Le casting est donc primordial. « Je te dirais que, dans ce cas-là, les casting, c'est 90 % du travail. Je ne voyais pas un acteur qui travaillait pour faire un personnage, je voyais vraiment le personnage, et je pense que c'est rare qu'un acteur rencontre un personnage comme dans ce cas-ci. S'il y a une affaire dont je suis fier, c'est ça. »
Un sentiment que partage aussi Patrick Hivon. « Je reconnaissais cette rage-là, alors quand j'ai lu le scénario, j'ai eu une révélation. Mon expérience de vie me rapprochait du personnage. »
« Robin est quelqu'un qui n'est pas complaisant et qui est de bonnes fois, comme son film, comme ses personnages. C'est un gars simple, qui aime le monde. Il ne se considère pas seulement comme un artiste, mais comme un être humain, et c'est ça que je sens dans le film. Il aborde les acteurs avec beaucoup de respect, on se sent aimé de lui. Veux, veux pas, il se met à nu devant nous, et on se met à nu aussi, ça prend beaucoup de courage de faire ça, d'aller puiser dans des souvenirs. Il a été tellement délicat avec ça. Il ne nous demande pas d'être bon, il nous demande d'être vrai. »

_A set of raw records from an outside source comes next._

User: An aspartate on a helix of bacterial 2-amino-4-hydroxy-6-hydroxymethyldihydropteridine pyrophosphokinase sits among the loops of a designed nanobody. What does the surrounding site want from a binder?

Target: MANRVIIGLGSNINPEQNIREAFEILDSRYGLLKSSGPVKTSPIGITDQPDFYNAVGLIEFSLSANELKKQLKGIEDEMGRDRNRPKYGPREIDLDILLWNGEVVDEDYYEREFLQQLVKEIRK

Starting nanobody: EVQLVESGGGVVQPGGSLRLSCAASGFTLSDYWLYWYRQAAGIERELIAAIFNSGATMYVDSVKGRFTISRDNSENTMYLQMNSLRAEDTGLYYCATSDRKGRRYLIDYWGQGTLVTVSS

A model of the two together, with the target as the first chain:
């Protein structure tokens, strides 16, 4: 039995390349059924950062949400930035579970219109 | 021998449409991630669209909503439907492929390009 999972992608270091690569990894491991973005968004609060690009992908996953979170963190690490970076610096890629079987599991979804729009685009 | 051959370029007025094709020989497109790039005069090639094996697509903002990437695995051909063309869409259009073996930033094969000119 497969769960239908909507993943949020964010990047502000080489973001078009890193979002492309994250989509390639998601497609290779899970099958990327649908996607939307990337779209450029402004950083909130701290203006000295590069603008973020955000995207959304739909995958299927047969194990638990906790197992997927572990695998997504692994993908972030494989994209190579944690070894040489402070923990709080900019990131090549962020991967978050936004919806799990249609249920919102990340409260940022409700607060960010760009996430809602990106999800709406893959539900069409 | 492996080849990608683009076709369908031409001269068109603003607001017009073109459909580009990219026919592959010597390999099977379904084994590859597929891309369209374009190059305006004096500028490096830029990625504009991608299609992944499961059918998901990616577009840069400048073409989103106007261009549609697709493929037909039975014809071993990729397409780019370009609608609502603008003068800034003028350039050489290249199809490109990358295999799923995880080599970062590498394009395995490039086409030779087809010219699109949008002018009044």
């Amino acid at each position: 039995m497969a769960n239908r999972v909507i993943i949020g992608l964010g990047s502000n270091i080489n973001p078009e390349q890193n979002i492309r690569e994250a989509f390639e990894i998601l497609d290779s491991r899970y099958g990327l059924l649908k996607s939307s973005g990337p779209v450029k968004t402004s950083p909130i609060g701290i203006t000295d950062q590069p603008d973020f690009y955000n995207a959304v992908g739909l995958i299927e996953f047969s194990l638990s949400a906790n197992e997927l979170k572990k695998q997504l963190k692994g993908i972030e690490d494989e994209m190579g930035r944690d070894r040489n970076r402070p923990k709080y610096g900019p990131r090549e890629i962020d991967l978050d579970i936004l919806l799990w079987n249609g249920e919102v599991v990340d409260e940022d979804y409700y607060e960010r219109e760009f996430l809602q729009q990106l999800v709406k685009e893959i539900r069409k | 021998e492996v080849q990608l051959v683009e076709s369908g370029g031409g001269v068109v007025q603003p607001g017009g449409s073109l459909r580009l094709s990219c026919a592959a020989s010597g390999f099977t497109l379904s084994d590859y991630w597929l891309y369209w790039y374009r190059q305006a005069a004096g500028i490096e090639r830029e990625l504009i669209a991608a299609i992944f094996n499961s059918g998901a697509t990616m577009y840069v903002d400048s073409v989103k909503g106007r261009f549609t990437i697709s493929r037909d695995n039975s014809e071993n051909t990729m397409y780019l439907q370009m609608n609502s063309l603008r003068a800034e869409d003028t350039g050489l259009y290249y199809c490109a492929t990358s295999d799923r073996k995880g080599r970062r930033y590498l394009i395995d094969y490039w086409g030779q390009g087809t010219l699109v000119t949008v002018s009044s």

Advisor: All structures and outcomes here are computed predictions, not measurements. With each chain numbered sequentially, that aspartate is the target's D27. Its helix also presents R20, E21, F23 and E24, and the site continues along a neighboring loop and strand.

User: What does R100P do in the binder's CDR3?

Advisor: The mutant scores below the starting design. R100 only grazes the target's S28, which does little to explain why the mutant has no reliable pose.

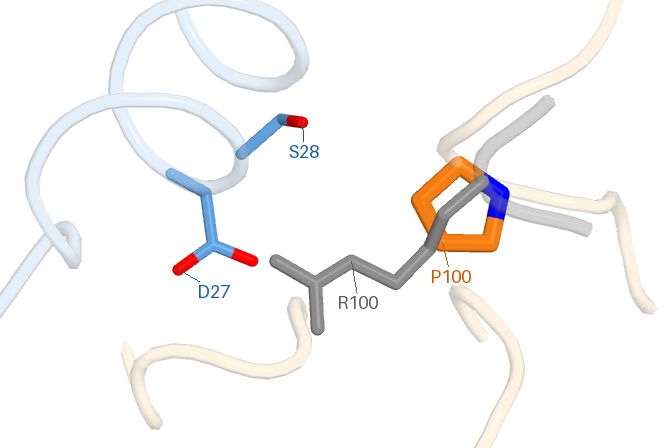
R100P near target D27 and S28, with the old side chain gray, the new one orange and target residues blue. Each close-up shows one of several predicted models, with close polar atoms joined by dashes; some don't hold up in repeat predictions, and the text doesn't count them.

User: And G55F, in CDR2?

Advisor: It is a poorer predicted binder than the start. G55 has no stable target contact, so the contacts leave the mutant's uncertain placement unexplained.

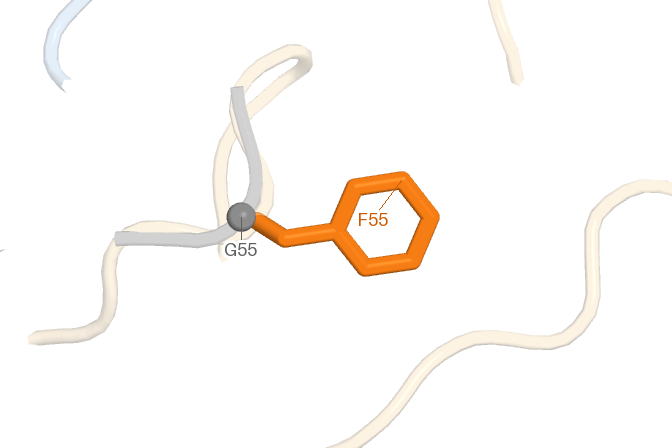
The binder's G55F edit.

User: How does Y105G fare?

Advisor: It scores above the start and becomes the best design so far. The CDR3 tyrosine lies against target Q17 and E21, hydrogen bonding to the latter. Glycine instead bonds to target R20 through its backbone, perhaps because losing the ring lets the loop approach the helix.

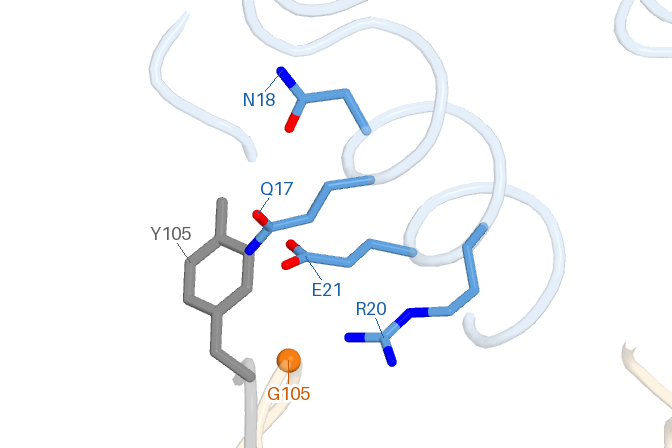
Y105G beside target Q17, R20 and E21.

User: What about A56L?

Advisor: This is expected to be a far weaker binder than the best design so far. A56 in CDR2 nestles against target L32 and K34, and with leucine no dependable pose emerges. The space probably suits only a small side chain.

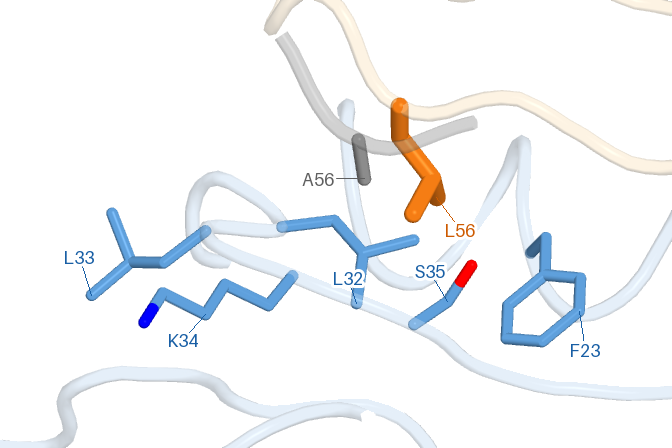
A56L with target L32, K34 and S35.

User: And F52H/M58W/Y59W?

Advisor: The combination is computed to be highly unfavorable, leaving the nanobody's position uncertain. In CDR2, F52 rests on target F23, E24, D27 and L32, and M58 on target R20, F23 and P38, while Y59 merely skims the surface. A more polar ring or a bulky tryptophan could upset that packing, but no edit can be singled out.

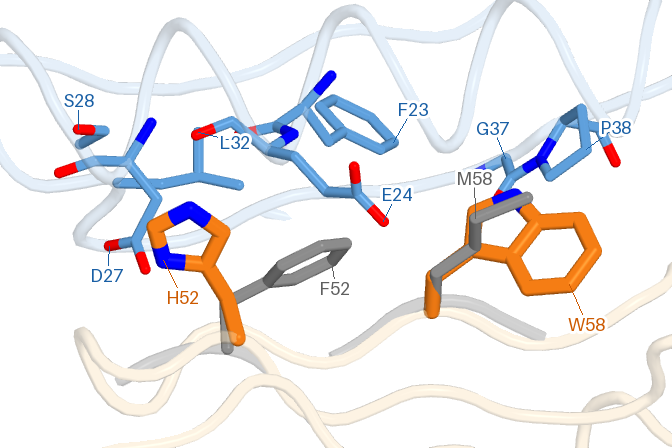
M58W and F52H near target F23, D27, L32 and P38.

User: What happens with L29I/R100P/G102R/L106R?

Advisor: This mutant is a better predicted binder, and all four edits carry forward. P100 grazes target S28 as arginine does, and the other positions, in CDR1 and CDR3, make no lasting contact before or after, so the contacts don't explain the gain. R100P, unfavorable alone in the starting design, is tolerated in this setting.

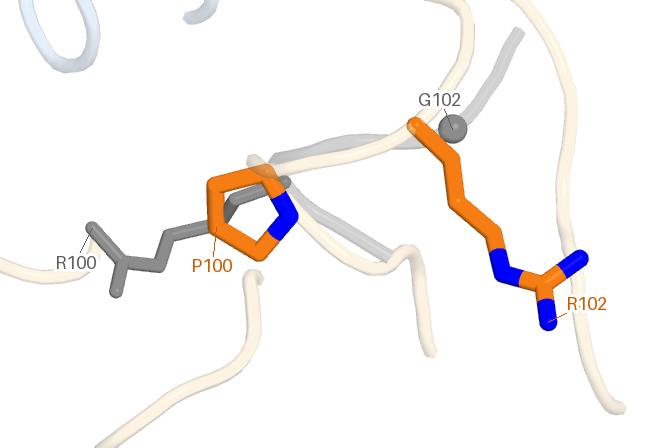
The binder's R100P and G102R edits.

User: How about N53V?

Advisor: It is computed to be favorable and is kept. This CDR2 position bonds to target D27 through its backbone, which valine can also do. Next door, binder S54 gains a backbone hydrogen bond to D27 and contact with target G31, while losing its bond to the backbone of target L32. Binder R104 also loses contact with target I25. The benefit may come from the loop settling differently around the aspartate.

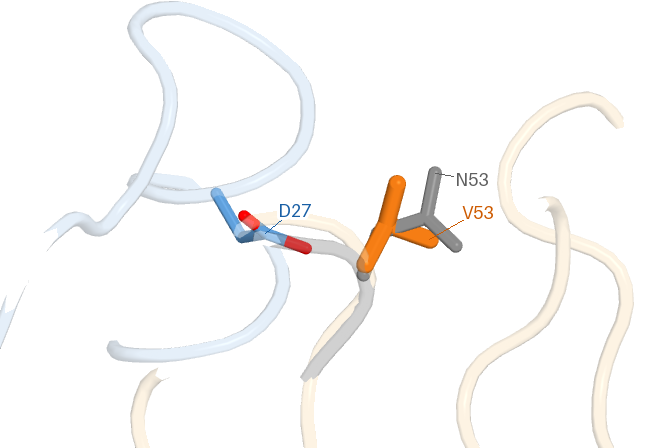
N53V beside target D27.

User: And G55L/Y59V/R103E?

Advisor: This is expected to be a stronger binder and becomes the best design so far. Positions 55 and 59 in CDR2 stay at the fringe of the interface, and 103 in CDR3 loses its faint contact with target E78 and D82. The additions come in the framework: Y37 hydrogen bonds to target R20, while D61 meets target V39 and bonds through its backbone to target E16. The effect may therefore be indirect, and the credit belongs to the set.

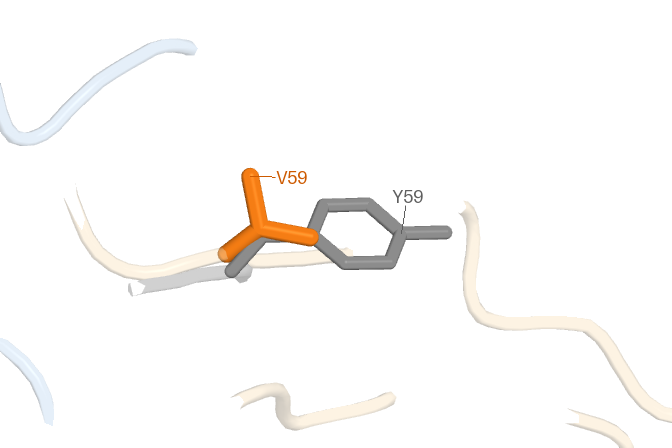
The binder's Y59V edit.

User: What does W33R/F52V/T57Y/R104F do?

On voit rarement des histoires où les hommes refusent les compromis sur leurs émotions. C'est une histoire de gars, ce sont de vrais gars, qui ont de la difficulté à exprimer leurs émotions. « Drôlement, il y a énormément de femmes qui apprécient de voir des gars émotivement chargés comme eux autres. Tu es capable de voir leurs faiblesses, leur fragilité, ils ont besoin de tendresse, mais c'est juste des maladroits. Ça touche les filles au plus haut point. Robin a emmené ce côté fragile-là des gars, c'est ça qui fait la force du film. »
À l'origine d'un cri prend l'affiche ce vendredi.